Start of SOURCE DATA

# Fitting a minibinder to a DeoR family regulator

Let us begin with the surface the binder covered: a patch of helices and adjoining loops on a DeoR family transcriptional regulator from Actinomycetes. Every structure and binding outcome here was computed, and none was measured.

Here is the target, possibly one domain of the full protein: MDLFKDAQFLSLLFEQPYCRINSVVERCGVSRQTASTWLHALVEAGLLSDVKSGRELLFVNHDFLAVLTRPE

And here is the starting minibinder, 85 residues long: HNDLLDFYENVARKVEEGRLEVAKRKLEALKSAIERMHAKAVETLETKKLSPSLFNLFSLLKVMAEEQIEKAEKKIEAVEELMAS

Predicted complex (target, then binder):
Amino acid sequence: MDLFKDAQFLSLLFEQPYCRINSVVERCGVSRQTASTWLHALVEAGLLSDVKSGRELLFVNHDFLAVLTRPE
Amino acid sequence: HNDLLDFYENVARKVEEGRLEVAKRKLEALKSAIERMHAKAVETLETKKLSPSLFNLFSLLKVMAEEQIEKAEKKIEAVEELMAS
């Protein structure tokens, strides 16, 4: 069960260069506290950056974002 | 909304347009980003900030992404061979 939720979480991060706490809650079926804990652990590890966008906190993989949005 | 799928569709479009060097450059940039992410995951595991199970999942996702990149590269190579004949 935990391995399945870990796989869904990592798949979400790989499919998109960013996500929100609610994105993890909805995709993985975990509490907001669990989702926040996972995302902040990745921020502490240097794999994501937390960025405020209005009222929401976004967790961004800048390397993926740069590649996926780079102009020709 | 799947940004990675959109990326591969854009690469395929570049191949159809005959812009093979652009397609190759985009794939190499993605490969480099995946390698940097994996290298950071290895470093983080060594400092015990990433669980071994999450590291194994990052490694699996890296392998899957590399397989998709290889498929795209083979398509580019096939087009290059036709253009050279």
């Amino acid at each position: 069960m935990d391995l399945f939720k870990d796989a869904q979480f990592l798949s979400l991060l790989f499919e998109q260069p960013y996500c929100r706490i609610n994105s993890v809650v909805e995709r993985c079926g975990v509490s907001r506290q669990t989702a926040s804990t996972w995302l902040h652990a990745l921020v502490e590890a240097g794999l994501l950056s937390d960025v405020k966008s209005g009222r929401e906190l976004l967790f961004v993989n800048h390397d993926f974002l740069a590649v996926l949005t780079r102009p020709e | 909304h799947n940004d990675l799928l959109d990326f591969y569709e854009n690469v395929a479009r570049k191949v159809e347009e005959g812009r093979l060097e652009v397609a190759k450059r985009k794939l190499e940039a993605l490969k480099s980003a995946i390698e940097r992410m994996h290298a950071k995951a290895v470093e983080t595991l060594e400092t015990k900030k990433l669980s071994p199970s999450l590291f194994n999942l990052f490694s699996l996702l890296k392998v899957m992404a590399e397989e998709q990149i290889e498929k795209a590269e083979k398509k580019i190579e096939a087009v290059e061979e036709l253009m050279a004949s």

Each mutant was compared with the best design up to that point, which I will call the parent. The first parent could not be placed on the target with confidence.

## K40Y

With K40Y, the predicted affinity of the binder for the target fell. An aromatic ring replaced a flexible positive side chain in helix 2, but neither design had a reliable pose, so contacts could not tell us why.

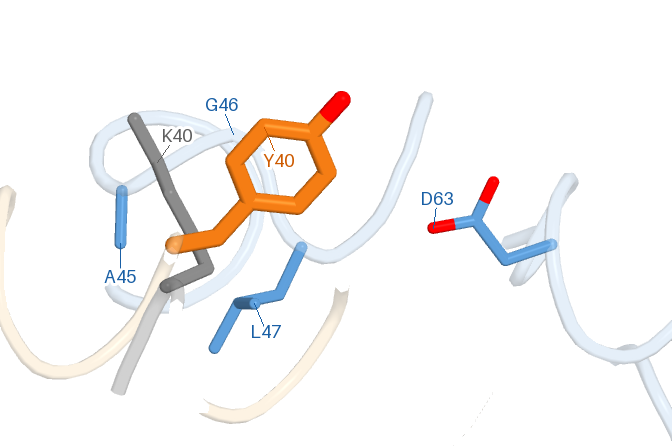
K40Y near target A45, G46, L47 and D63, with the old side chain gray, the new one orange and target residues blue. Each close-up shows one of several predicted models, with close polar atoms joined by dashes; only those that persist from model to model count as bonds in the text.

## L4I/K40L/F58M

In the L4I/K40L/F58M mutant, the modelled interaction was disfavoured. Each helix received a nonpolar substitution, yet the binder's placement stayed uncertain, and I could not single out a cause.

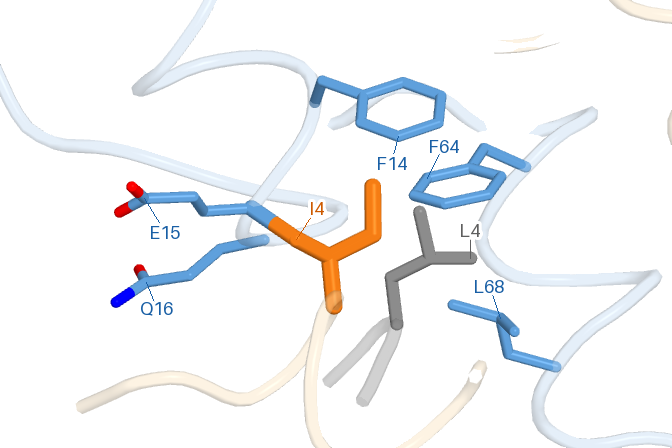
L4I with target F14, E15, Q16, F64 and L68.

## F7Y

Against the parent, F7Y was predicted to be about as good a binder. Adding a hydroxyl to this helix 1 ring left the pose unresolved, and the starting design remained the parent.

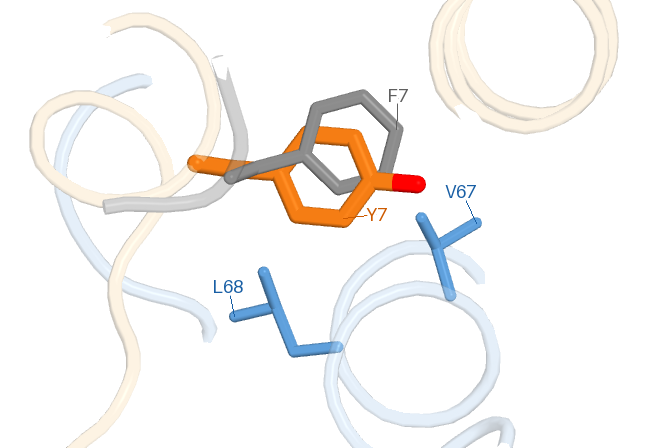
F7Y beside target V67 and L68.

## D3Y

End of SOURCE DATA

- [TASK INSTRUCTIONS]
Repeat, character for character, the lines of the material above from the line with "acid at each" through the line with "With K40Y, the".

- [REPLY]
């Amino acid at each position: 069960m935990d391995l399945f939720k870990d796989a869904q979480f990592l798949s979400l991060l790989f499919e998109q260069p960013y996500c929100r706490i609610n994105s993890v809650v909805e995709r993985c079926g975990v509490s907001r506290q669990t989702a926040s804990t996972w995302l902040h652990a990745l921020v502490e590890a240097g794999l994501l950056s937390d960025v405020k966008s209005g009222r929401e906190l976004l967790f961004v993989n800048h390397d993926f974002l740069a590649v996926l949005t780079r102009p020709e | 909304h799947n940004d990675l799928l959109d990326f591969y569709e854009n690469v395929a479009r570049k191949v159809e347009e005959g812009r093979l060097e652009v397609a190759k450059r985009k794939l190499e940039a993605l490969k480099s980003a995946i390698e940097r992410m994996h290298a950071k995951a290895v470093e983080t595991l060594e400092t015990k900030k990433l669980s071994p199970s999450l590291f194994n999942l990052f490694s699996l996702l890296k392998v899957m992404a590399e397989e998709q990149i290889e498929k795209a590269e083979k398509k580019i190579e096939a087009v290059e061979e036709l253009m050279a004949s």

Each mutant was compared with the best design up to that point, which I will call the parent. The first parent could not be placed on the target with confidence.

## K40Y

With K40Y, the predicted affinity of the binder for the target fell. An aromatic ring replaced a flexible positive side chain in helix 2, but neither design had a reliable pose, so contacts could not tell us why.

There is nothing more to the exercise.